De l’importance du commandement
Pourquoi Foch ? Simplement parce qu’il exigeait de ses subordonnés, mais aussi de ses pairs et des responsables politiques – de lui même sans doute aussi – qu’ils sachent tout de la mission ; qu’ils aient pris le temps de la situer dans l’espace et le temps ; qu’ils aient clairement identifié les obstacles et leurs adversaires. Sa question était simple et banale, non pour éviter d’être dérangé ou de se perdre dans des demandes d’éclaircissements, mais pour aller droit au but sans détours de pensée, sans perte de temps et sans erreur : De quoi s’agit-il ? En l’occurrence, il est évident que la question a été bien posée et que les réponses ont été de la qualité que l’on connaît. Pourquoi Lyautey ? Cet hyperactif était plus sensible aux évolutions des sociétés qu’aux effets de mode, et sa devise « Manifester la force pour en éviter l’emploi » pourrait figurer en exergue de toutes les missions de pacification et de retour à la paix. C’est l’homme de l’Algérie, du Maroc et du Sahara, tels que nous les connaissons aujourd’hui. Le temps, un siècle exactement, n’a rien changé à leurs frontières et leurs confins, à leurs territoires, à leurs ethnies, à leurs spécificités culturelles, à leurs réalités économiques et sociales, à leurs tensions traditionnelles.
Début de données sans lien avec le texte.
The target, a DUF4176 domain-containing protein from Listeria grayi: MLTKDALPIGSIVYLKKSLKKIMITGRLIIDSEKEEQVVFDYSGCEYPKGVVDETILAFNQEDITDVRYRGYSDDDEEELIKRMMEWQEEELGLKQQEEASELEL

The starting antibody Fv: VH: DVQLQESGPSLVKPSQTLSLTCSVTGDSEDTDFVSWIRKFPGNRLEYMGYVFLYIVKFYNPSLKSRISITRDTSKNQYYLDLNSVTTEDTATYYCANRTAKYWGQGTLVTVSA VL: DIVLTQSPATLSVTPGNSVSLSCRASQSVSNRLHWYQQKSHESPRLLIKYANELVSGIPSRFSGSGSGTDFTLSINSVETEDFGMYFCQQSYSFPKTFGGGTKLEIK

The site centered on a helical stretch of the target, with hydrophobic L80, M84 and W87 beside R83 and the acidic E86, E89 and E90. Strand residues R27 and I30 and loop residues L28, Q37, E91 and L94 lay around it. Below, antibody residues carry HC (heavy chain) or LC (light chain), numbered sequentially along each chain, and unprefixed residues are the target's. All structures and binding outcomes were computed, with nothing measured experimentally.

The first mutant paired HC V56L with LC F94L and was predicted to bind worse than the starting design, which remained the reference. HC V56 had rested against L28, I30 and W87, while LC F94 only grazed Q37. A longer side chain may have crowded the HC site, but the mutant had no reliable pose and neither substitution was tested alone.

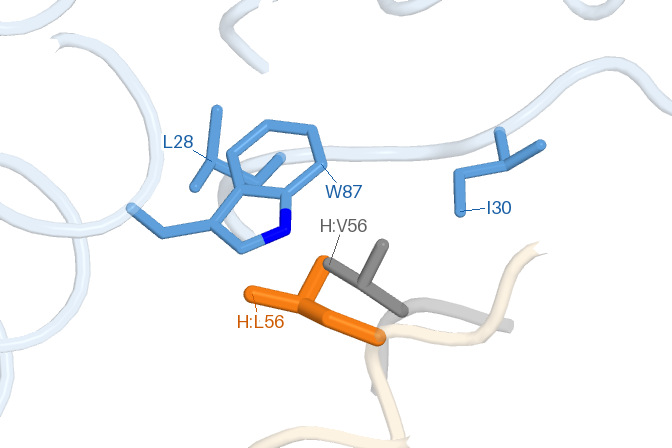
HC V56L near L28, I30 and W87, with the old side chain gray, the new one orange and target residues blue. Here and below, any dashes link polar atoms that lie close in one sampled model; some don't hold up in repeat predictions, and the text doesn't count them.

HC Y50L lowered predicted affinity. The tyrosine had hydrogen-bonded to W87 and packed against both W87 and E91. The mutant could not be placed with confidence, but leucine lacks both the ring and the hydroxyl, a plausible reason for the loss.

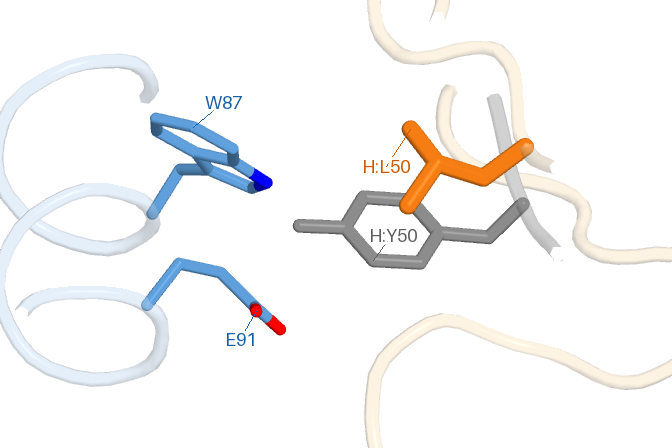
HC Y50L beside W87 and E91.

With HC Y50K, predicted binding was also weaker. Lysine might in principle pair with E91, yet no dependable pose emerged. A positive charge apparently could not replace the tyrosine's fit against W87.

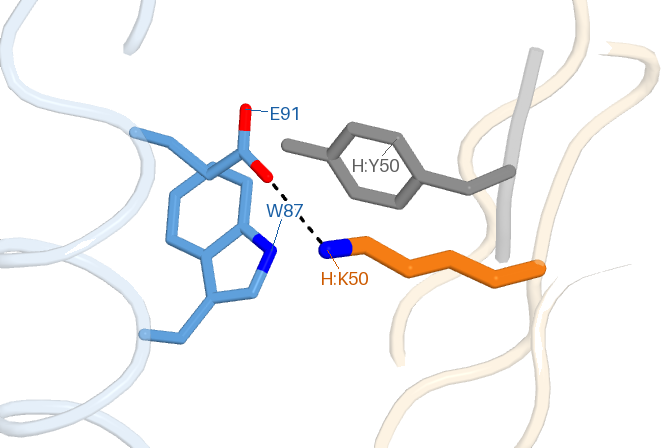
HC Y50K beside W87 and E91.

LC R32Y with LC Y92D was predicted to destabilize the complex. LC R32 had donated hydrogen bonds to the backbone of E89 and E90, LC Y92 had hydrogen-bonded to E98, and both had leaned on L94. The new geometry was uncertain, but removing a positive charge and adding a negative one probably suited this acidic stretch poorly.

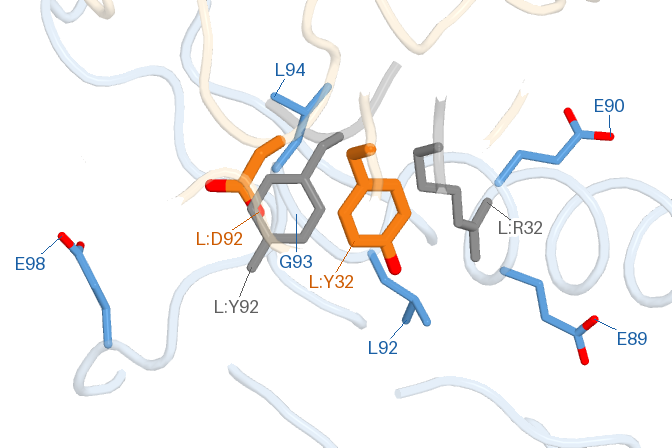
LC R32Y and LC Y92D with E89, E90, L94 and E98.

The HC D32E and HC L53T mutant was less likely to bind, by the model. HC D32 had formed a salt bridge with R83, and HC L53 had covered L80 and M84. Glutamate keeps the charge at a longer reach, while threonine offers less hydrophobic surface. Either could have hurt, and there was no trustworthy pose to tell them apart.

Mais la mondialisation, intervenant après la décolonisation, commence à faire exploser ce cadre. Les conditions de la conquête, à l’époque, étaient aussi dures, sinon plus que celle des opérations aujourd’hui. Mais l’adversaire était tout aussi déterminé, plus nombreux, moins fanatisé et moins bien armé. L’eau était la clé de la vie et de la survie, comme elle le demeure. Et l’opposition entre nomades et sédentaires, entre Touaregs et Ksouriens, entre individus de langue tamachek et ceux de langue bambara, se retrouve intacte, avec la seule différence aujourd’hui que les premiers ont en grande partie perdu leur mode de vie et leur “raison d’être” d’éleveurs et de caravaniers. Le milieu a donc changé sous son apparente immobilité et sous un soleil qui y est toujours aussi écrasant.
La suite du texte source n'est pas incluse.